**PROBLEM REQUIREMENTS**
Could you set down exactly the lines in the records below between the line holding "How does it sit?" and the line holding "Analyst: The modelled", inclusive?

[Opening PROVIDED RECORDS section]

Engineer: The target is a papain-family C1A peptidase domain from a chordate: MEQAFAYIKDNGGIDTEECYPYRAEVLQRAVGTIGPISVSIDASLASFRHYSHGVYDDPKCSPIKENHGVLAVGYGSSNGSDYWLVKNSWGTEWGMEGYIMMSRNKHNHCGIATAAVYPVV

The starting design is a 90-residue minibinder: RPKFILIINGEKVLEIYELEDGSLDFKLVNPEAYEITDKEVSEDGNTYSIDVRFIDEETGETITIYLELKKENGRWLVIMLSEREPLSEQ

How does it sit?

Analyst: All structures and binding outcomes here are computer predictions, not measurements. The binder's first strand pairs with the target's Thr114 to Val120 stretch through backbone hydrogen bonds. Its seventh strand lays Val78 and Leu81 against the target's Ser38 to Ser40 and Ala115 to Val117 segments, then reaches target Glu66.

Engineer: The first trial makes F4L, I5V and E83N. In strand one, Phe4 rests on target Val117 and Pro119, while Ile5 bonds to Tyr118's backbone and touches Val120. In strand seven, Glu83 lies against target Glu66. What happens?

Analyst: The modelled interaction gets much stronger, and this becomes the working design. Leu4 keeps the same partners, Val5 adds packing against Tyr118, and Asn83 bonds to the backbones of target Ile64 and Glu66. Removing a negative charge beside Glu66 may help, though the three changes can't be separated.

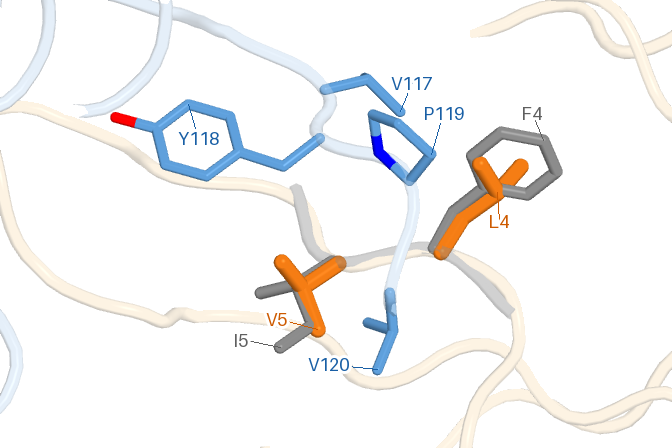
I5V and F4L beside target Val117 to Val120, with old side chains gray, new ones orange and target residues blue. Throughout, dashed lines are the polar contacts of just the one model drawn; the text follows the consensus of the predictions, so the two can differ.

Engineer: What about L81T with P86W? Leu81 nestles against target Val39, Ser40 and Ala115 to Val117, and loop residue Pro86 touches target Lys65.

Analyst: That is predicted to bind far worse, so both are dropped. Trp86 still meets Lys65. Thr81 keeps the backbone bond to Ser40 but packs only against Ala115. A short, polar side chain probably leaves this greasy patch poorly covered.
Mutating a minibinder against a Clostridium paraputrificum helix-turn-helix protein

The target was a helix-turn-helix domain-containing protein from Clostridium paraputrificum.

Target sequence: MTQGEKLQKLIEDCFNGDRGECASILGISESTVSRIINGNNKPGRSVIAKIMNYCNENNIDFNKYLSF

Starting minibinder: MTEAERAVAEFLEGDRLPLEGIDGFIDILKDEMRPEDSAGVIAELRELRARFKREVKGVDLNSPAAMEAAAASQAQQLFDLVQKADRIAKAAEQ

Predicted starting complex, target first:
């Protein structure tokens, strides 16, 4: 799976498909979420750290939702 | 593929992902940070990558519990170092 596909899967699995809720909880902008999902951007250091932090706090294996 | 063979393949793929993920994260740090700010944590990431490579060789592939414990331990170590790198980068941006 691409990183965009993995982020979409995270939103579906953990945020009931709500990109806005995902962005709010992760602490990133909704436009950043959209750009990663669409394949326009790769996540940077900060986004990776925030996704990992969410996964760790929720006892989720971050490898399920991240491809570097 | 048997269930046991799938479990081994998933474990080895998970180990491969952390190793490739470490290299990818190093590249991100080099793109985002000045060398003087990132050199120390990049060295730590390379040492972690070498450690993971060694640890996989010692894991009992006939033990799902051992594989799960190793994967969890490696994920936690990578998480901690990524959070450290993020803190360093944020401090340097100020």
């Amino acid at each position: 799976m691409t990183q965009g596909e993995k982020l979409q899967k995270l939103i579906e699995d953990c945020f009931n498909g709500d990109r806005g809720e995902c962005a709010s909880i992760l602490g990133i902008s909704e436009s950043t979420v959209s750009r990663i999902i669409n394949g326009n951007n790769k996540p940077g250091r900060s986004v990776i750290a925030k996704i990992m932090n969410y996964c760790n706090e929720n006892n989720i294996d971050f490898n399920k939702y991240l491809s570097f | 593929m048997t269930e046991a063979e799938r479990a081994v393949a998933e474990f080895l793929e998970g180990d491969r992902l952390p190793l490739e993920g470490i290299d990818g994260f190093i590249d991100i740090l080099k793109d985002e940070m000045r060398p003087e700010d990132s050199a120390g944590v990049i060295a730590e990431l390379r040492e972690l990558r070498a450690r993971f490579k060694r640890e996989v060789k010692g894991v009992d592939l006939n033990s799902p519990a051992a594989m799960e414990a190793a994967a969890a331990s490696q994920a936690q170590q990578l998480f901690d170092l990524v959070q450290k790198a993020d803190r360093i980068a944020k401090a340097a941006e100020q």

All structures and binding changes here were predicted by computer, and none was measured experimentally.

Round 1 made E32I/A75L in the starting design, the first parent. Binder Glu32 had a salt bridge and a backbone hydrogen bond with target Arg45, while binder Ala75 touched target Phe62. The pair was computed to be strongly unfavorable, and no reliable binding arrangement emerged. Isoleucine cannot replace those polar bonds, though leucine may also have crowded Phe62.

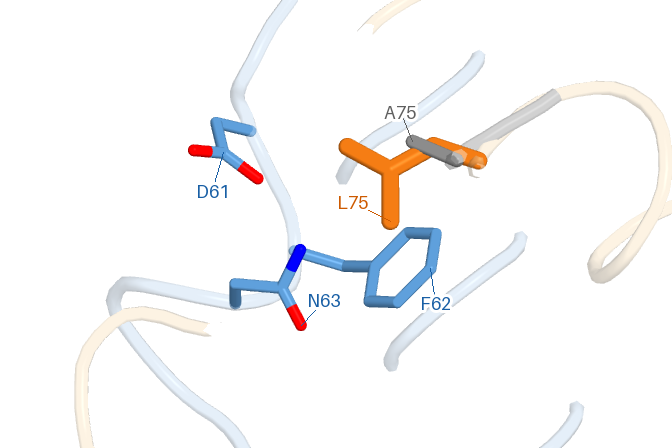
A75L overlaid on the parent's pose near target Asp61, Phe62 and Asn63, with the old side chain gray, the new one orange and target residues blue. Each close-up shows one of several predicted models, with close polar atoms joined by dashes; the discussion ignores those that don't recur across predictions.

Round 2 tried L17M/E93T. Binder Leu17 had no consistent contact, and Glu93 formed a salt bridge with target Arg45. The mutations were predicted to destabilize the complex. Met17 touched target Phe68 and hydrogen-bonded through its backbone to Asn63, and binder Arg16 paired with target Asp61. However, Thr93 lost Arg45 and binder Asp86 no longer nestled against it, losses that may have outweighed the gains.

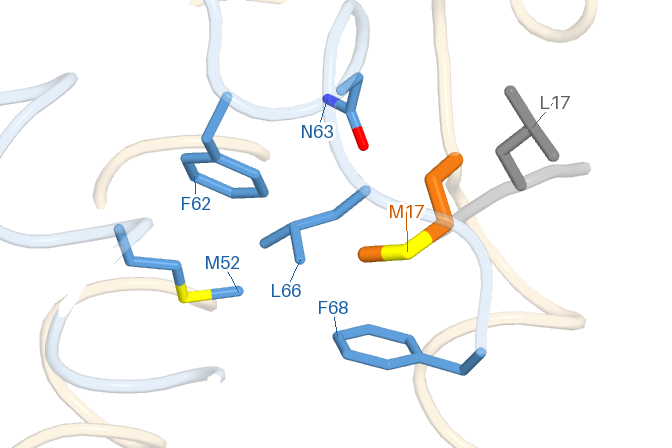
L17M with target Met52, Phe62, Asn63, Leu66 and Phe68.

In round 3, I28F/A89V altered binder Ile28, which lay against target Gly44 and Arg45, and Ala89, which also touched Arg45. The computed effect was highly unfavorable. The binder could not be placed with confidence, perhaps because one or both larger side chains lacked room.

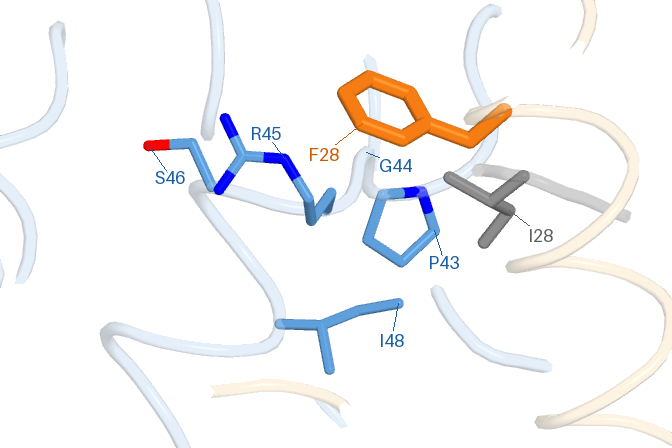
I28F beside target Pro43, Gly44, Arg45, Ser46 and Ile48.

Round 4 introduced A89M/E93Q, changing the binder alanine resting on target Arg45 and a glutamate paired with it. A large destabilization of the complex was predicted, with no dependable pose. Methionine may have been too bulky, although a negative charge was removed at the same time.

[Closing PROVIDED RECORDS section]

**SOLUTION**
How does it sit?

Analyst: All structures and binding outcomes here are computer predictions, not measurements. The binder's first strand pairs with the target's Thr114 to Val120 stretch through backbone hydrogen bonds. Its seventh strand lays Val78 and Leu81 against the target's Ser38 to Ser40 and Ala115 to Val117 segments, then reaches target Glu66.

Engineer: The first trial makes F4L, I5V and E83N. In strand one, Phe4 rests on target Val117 and Pro119, while Ile5 bonds to Tyr118's backbone and touches Val120. In strand seven, Glu83 lies against target Glu66. What happens?

Analyst: The modelled interaction gets much stronger, and this becomes the working design. Leu4 keeps the same partners, Val5 adds packing against Tyr118, and Asn83 bonds to the backbones of target Ile64 and Glu66. Removing a negative charge beside Glu66 may help, though the three changes can't be separated.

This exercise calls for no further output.